WHAT TO DO
The records below are to be copied exactly, with every picture left out.

+++ DATA +++

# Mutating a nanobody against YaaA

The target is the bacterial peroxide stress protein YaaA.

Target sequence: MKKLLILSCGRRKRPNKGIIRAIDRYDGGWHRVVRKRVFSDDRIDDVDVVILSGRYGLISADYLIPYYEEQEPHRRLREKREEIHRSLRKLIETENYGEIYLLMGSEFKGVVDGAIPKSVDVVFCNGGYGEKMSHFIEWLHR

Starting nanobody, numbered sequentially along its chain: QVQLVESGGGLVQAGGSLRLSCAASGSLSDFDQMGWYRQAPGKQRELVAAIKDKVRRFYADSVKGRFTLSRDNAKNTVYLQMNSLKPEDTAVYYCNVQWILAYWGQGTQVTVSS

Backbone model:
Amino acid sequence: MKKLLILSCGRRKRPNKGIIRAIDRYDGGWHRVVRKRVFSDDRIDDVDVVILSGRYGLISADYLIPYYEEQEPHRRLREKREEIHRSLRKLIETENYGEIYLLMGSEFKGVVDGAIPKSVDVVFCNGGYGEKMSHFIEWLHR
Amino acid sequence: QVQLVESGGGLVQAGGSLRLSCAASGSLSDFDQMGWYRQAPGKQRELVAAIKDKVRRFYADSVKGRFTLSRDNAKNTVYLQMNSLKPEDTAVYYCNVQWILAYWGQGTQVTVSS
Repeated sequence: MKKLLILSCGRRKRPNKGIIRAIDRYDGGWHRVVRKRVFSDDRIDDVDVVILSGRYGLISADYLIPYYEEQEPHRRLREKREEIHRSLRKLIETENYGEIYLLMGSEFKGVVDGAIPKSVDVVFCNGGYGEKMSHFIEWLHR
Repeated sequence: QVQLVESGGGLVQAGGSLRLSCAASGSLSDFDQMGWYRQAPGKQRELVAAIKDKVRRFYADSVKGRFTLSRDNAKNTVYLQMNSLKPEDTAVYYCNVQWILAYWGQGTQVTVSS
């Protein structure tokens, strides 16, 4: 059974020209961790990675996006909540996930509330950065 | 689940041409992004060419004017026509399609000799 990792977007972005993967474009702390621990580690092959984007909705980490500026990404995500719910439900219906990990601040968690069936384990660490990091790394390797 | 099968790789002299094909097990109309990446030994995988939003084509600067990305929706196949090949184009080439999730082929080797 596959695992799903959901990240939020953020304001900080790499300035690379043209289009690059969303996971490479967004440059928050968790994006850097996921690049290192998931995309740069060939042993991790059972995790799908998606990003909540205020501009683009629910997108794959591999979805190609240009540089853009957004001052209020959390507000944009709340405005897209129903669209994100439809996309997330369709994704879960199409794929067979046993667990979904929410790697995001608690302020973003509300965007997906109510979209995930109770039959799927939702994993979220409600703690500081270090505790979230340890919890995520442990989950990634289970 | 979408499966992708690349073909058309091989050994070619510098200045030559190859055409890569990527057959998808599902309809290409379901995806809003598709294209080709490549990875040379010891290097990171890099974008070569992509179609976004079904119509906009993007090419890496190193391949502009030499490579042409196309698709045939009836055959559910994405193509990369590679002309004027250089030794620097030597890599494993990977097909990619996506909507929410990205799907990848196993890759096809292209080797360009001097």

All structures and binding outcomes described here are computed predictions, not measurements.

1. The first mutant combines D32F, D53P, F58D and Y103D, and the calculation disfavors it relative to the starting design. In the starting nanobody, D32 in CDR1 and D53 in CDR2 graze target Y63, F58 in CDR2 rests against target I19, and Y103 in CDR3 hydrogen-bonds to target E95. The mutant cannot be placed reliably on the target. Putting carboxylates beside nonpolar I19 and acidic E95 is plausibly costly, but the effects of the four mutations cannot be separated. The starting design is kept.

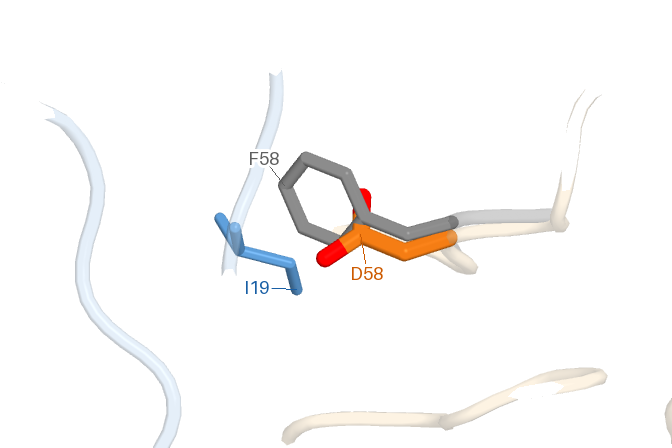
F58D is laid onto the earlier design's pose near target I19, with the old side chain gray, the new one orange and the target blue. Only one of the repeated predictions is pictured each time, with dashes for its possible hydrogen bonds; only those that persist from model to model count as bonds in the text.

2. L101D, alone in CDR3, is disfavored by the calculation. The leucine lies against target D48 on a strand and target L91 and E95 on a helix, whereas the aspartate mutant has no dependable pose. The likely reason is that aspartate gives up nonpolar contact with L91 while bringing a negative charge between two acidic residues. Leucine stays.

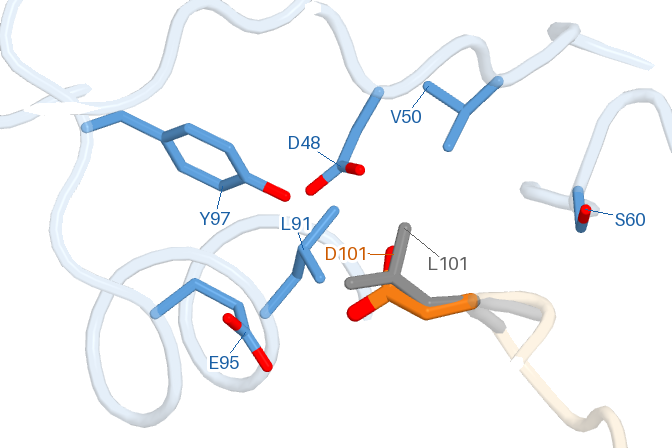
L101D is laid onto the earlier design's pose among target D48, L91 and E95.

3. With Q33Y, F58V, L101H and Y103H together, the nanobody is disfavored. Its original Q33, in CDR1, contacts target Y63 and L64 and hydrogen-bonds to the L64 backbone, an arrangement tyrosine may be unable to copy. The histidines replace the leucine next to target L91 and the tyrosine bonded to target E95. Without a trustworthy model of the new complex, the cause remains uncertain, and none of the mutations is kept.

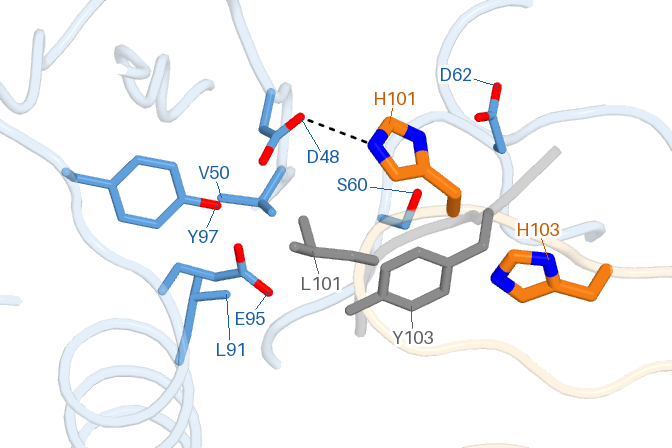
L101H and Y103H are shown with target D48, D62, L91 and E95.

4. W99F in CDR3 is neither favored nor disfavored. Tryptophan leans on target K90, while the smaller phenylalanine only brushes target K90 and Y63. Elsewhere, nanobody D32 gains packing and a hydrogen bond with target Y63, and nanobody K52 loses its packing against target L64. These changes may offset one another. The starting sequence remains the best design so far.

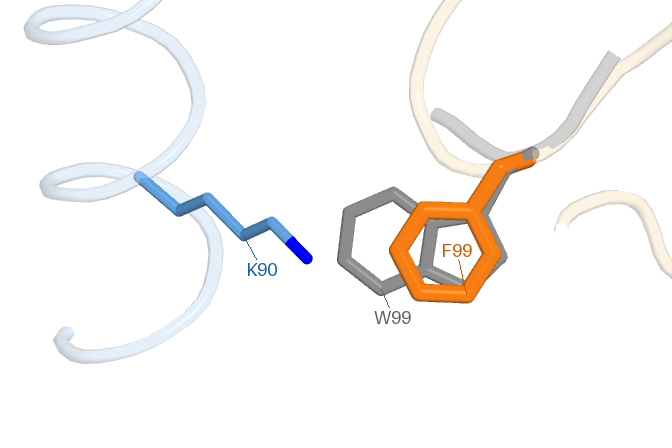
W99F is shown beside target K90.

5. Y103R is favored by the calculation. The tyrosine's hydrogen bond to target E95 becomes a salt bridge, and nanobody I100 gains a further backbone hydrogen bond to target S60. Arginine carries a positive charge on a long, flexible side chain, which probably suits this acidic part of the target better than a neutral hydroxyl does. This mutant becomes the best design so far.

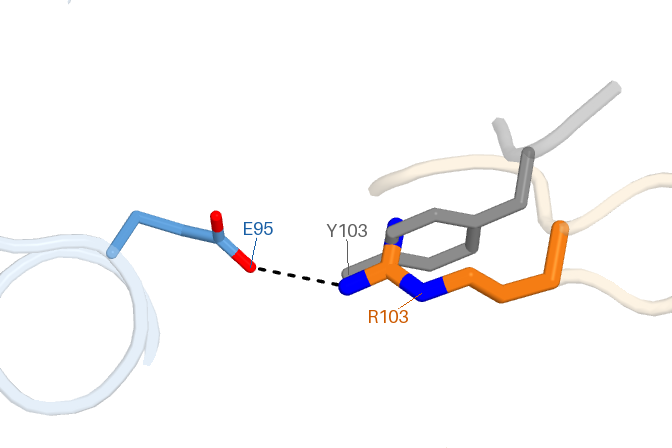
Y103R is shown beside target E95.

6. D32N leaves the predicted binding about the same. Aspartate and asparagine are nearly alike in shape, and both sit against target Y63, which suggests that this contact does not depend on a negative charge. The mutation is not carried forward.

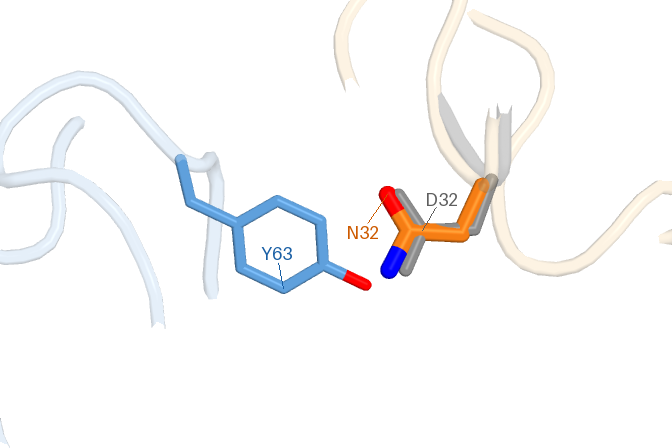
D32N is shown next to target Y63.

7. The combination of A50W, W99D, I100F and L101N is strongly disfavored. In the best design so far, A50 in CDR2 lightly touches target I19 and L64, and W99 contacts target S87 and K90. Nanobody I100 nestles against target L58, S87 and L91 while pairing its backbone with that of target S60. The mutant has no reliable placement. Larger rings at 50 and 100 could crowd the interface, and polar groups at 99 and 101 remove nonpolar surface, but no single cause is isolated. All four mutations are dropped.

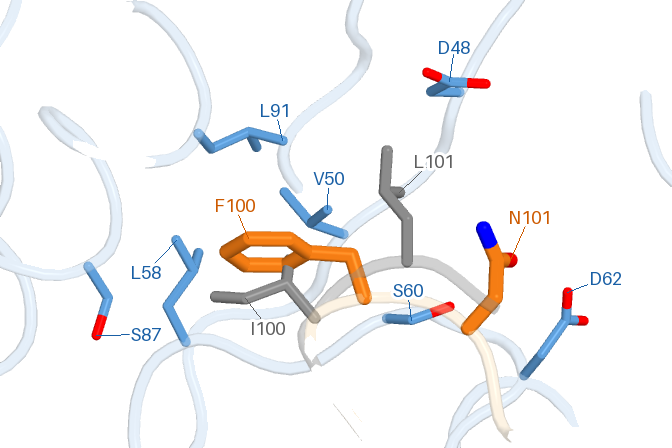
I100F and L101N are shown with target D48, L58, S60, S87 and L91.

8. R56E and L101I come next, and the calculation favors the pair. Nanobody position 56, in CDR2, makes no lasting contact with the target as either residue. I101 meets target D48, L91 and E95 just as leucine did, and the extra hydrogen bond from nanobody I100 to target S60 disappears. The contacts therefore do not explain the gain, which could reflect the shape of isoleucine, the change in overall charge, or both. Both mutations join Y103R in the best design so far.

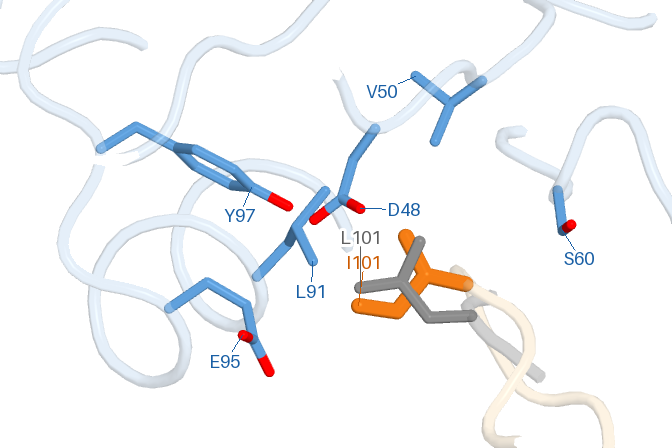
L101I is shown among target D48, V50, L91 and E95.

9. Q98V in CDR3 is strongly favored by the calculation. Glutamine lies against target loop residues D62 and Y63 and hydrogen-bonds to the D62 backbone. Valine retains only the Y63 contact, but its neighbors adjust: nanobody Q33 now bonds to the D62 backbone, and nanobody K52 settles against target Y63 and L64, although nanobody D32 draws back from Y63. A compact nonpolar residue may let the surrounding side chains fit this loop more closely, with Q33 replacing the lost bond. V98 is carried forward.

+++

SOLUTION FOR THIS EXERCISE
# Mutating a nanobody against YaaA

The target is the bacterial peroxide stress protein YaaA.

Target sequence: MKKLLILSCGRRKRPNKGIIRAIDRYDGGWHRVVRKRVFSDDRIDDVDVVILSGRYGLISADYLIPYYEEQEPHRRLREKREEIHRSLRKLIETENYGEIYLLMGSEFKGVVDGAIPKSVDVVFCNGGYGEKMSHFIEWLHR

Starting nanobody, numbered sequentially along its chain: QVQLVESGGGLVQAGGSLRLSCAASGSLSDFDQMGWYRQAPGKQRELVAAIKDKVRRFYADSVKGRFTLSRDNAKNTVYLQMNSLKPEDTAVYYCNVQWILAYWGQGTQVTVSS

Backbone model:
Amino acid sequence: MKKLLILSCGRRKRPNKGIIRAIDRYDGGWHRVVRKRVFSDDRIDDVDVVILSGRYGLISADYLIPYYEEQEPHRRLREKREEIHRSLRKLIETENYGEIYLLMGSEFKGVVDGAIPKSVDVVFCNGGYGEKMSHFIEWLHR
Amino acid sequence: QVQLVESGGGLVQAGGSLRLSCAASGSLSDFDQMGWYRQAPGKQRELVAAIKDKVRRFYADSVKGRFTLSRDNAKNTVYLQMNSLKPEDTAVYYCNVQWILAYWGQGTQVTVSS
Repeated sequence: MKKLLILSCGRRKRPNKGIIRAIDRYDGGWHRVVRKRVFSDDRIDDVDVVILSGRYGLISADYLIPYYEEQEPHRRLREKREEIHRSLRKLIETENYGEIYLLMGSEFKGVVDGAIPKSVDVVFCNGGYGEKMSHFIEWLHR
Repeated sequence: QVQLVESGGGLVQAGGSLRLSCAASGSLSDFDQMGWYRQAPGKQRELVAAIKDKVRRFYADSVKGRFTLSRDNAKNTVYLQMNSLKPEDTAVYYCNVQWILAYWGQGTQVTVSS
């Protein structure tokens, strides 16, 4: 059974020209961790990675996006909540996930509330950065 | 689940041409992004060419004017026509399609000799 990792977007972005993967474009702390621990580690092959984007909705980490500026990404995500719910439900219906990990601040968690069936384990660490990091790394390797 | 099968790789002299094909097990109309990446030994995988939003084509600067990305929706196949090949184009080439999730082929080797 596959695992799903959901990240939020953020304001900080790499300035690379043209289009690059969303996971490479967004440059928050968790994006850097996921690049290192998931995309740069060939042993991790059972995790799908998606990003909540205020501009683009629910997108794959591999979805190609240009540089853009957004001052209020959390507000944009709340405005897209129903669209994100439809996309997330369709994704879960199409794929067979046993667990979904929410790697995001608690302020973003509300965007997906109510979209995930109770039959799927939702994993979220409600703690500081270090505790979230340890919890995520442990989950990634289970 | 979408499966992708690349073909058309091989050994070619510098200045030559190859055409890569990527057959998808599902309809290409379901995806809003598709294209080709490549990875040379010891290097990171890099974008070569992509179609976004079904119509906009993007090419890496190193391949502009030499490579042409196309698709045939009836055959559910994405193509990369590679002309004027250089030794620097030597890599494993990977097909990619996506909507929410990205799907990848196993890759096809292209080797360009001097």

All structures and binding outcomes described here are computed predictions, not measurements.

1. The first mutant combines D32F, D53P, F58D and Y103D, and the calculation disfavors it relative to the starting design. In the starting nanobody, D32 in CDR1 and D53 in CDR2 graze target Y63, F58 in CDR2 rests against target I19, and Y103 in CDR3 hydrogen-bonds to target E95. The mutant cannot be placed reliably on the target. Putting carboxylates beside nonpolar I19 and acidic E95 is plausibly costly, but the effects of the four mutations cannot be separated. The starting design is kept.

F58D is laid onto the earlier design's pose near target I19, with the old side chain gray, the new one orange and the target blue. Only one of the repeated predictions is pictured each time, with dashes for its possible hydrogen bonds; only those that persist from model to model count as bonds in the text.

2. L101D, alone in CDR3, is disfavored by the calculation. The leucine lies against target D48 on a strand and target L91 and E95 on a helix, whereas the aspartate mutant has no dependable pose. The likely reason is that aspartate gives up nonpolar contact with L91 while bringing a negative charge between two acidic residues. Leucine stays.

L101D is laid onto the earlier design's pose among target D48, L91 and E95.

3. With Q33Y, F58V, L101H and Y103H together, the nanobody is disfavored. Its original Q33, in CDR1, contacts target Y63 and L64 and hydrogen-bonds to the L64 backbone, an arrangement tyrosine may be unable to copy. The histidines replace the leucine next to target L91 and the tyrosine bonded to target E95. Without a trustworthy model of the new complex, the cause remains uncertain, and none of the mutations is kept.

L101H and Y103H are shown with target D48, D62, L91 and E95.

4. W99F in CDR3 is neither favored nor disfavored. Tryptophan leans on target K90, while the smaller phenylalanine only brushes target K90 and Y63. Elsewhere, nanobody D32 gains packing and a hydrogen bond with target Y63, and nanobody K52 loses its packing against target L64. These changes may offset one another. The starting sequence remains the best design so far.

W99F is shown beside target K90.

5. Y103R is favored by the calculation. The tyrosine's hydrogen bond to target E95 becomes a salt bridge, and nanobody I100 gains a further backbone hydrogen bond to target S60. Arginine carries a positive charge on a long, flexible side chain, which probably suits this acidic part of the target better than a neutral hydroxyl does. This mutant becomes the best design so far.

Y103R is shown beside target E95.

6. D32N leaves the predicted binding about the same. Aspartate and asparagine are nearly alike in shape, and both sit against target Y63, which suggests that this contact does not depend on a negative charge. The mutation is not carried forward.

D32N is shown next to target Y63.

7. The combination of A50W, W99D, I100F and L101N is strongly disfavored. In the best design so far, A50 in CDR2 lightly touches target I19 and L64, and W99 contacts target S87 and K90. Nanobody I100 nestles against target L58, S87 and L91 while pairing its backbone with that of target S60. The mutant has no reliable placement. Larger rings at 50 and 100 could crowd the interface, and polar groups at 99 and 101 remove nonpolar surface, but no single cause is isolated. All four mutations are dropped.

I100F and L101N are shown with target D48, L58, S60, S87 and L91.

8. R56E and L101I come next, and the calculation favors the pair. Nanobody position 56, in CDR2, makes no lasting contact with the target as either residue. I101 meets target D48, L91 and E95 just as leucine did, and the extra hydrogen bond from nanobody I100 to target S60 disappears. The contacts therefore do not explain the gain, which could reflect the shape of isoleucine, the change in overall charge, or both. Both mutations join Y103R in the best design so far.

L101I is shown among target D48, V50, L91 and E95.

9. Q98V in CDR3 is strongly favored by the calculation. Glutamine lies against target loop residues D62 and Y63 and hydrogen-bonds to the D62 backbone. Valine retains only the Y63 contact, but its neighbors adjust: nanobody Q33 now bonds to the D62 backbone, and nanobody K52 settles against target Y63 and L64, although nanobody D32 draws back from Y63. A compact nonpolar residue may let the surrounding side chains fit this loop more closely, with Q33 replacing the lost bond. V98 is carried forward.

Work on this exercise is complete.